Like with the best courtroom films, the viewer will leave this chilled about the realities of the justice system. Films that capture this do it so well, the twin gold standards being Anatomy of a Murder (1959) and Witness for the Prosecution (1957) (which this, though very good, isn’t close to). These works show how the justice system is about performance and presentation, not truth. Mutiny adds the layer of it being about procedure and regulation. The core point is trying to prove the mental state of somebody also speaks to how poor our systems are for treating mental ill health and gestures towards the scapegoating of vulnerable groups. Everything is a pawn to be used by a completely flawed justice system.

This production is evidently based on a play but it doesn’t feel stagey in any negative sense. It feels well-staged. We have an enclosed location and creative, though not distracting, blocking. The film is a trading off of monologues but this is dictated by the court setting and feels earned. Performances are uniformly excellent (any could be isolated and espoused upon for a paragraph) showing the key strength to be the ensemble. All are able to take dense and potentially dry dialogue and make it feel natural. Wit and personality are injected as much through the strength of acting as they are in the script.

At points, the camera slowly, and elegantly, swoops. It makes the most of the limited space, orbiting like a circling bird of prey to match a predatory style of interrogation. These movements bring to mind the camerawork in Judgment at Nuremberg (1961), which so well establishes the impact of a courtroom’s geography. The result is the same here as we trade off slow movements with unflinching stillness. The camerawork is expressive but always calculated, an inherent precision in concert with the forensic nature of questioning.

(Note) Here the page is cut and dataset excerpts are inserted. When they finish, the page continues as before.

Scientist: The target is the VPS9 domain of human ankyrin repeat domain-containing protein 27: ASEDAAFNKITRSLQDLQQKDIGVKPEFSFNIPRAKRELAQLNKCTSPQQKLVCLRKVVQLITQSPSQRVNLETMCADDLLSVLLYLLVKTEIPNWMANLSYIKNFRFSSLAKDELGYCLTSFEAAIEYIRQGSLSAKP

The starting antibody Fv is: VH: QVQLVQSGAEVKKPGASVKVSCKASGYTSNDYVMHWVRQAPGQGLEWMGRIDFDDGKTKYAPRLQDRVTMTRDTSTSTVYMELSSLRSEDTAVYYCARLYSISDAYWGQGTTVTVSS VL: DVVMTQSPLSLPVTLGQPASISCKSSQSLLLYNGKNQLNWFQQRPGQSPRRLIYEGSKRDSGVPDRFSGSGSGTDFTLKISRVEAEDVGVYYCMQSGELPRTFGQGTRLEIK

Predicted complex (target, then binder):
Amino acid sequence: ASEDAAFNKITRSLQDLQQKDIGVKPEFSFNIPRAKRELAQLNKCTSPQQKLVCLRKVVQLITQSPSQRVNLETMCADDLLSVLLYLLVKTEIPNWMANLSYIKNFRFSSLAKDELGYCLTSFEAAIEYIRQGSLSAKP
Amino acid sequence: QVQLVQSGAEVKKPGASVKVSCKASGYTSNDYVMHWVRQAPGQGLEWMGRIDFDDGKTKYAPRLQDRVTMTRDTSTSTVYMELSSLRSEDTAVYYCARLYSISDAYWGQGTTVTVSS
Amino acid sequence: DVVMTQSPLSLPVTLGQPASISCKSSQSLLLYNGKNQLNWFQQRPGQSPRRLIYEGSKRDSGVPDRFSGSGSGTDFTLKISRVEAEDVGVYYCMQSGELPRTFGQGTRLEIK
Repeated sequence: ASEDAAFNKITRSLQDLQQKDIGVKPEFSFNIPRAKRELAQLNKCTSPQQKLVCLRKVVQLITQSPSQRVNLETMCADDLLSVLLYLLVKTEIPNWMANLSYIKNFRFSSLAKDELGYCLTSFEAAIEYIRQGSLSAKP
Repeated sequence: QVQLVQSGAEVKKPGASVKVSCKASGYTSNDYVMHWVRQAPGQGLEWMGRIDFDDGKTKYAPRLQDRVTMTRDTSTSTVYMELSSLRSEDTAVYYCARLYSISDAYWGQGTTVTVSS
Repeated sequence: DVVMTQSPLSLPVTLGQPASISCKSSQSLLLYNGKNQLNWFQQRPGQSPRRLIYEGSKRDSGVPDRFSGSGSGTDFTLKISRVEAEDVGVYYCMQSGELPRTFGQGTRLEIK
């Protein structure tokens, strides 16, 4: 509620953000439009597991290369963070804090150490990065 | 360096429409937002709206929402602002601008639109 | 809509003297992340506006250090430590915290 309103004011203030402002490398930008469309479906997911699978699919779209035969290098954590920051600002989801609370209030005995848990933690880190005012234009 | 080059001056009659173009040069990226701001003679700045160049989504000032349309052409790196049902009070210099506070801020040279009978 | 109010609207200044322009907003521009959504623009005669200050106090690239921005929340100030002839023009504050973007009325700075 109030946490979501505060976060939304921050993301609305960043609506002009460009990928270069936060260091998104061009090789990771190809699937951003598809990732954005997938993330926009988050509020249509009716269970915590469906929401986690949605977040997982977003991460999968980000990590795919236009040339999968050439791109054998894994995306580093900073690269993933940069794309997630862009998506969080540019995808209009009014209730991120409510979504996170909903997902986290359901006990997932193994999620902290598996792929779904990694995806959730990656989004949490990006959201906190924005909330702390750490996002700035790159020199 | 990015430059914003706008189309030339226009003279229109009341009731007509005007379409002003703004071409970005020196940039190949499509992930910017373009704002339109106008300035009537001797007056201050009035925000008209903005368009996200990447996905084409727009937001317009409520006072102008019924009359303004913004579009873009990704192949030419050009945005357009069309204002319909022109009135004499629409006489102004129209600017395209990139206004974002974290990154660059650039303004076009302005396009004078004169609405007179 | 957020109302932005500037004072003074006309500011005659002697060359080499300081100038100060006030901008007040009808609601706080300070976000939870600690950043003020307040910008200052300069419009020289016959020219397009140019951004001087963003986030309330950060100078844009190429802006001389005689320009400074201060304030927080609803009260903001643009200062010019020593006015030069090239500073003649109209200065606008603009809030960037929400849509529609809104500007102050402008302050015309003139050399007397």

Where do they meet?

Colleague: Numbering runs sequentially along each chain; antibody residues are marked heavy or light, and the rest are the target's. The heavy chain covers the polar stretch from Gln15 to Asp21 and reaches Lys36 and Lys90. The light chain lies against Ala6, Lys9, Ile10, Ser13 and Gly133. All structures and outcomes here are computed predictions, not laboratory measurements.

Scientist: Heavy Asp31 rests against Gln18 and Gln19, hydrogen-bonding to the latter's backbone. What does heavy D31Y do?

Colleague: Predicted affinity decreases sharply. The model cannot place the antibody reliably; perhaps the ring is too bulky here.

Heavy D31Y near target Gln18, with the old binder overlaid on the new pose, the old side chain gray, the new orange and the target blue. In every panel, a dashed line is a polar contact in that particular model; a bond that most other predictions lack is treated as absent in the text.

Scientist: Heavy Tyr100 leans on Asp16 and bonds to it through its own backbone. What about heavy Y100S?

It is really wonderful doing a lot with a little filmmaking, or a showing of how much you can do in a small place. The most obvious appeal is narrative, as the play adapted is shown to be excellent. The searching ambiguity where the film invites an active viewership makes the film stick. There’s also a reminder here that drama thrills, not just action. The interchange of argument, the spirited accusations and defences — the building of a past we have to piece together from fragments of conjecture — it is incredibly gripping. It may not have been intended as a directorial swan song but it is one final reminder that William Friedkin was — and always will be — one of the greats.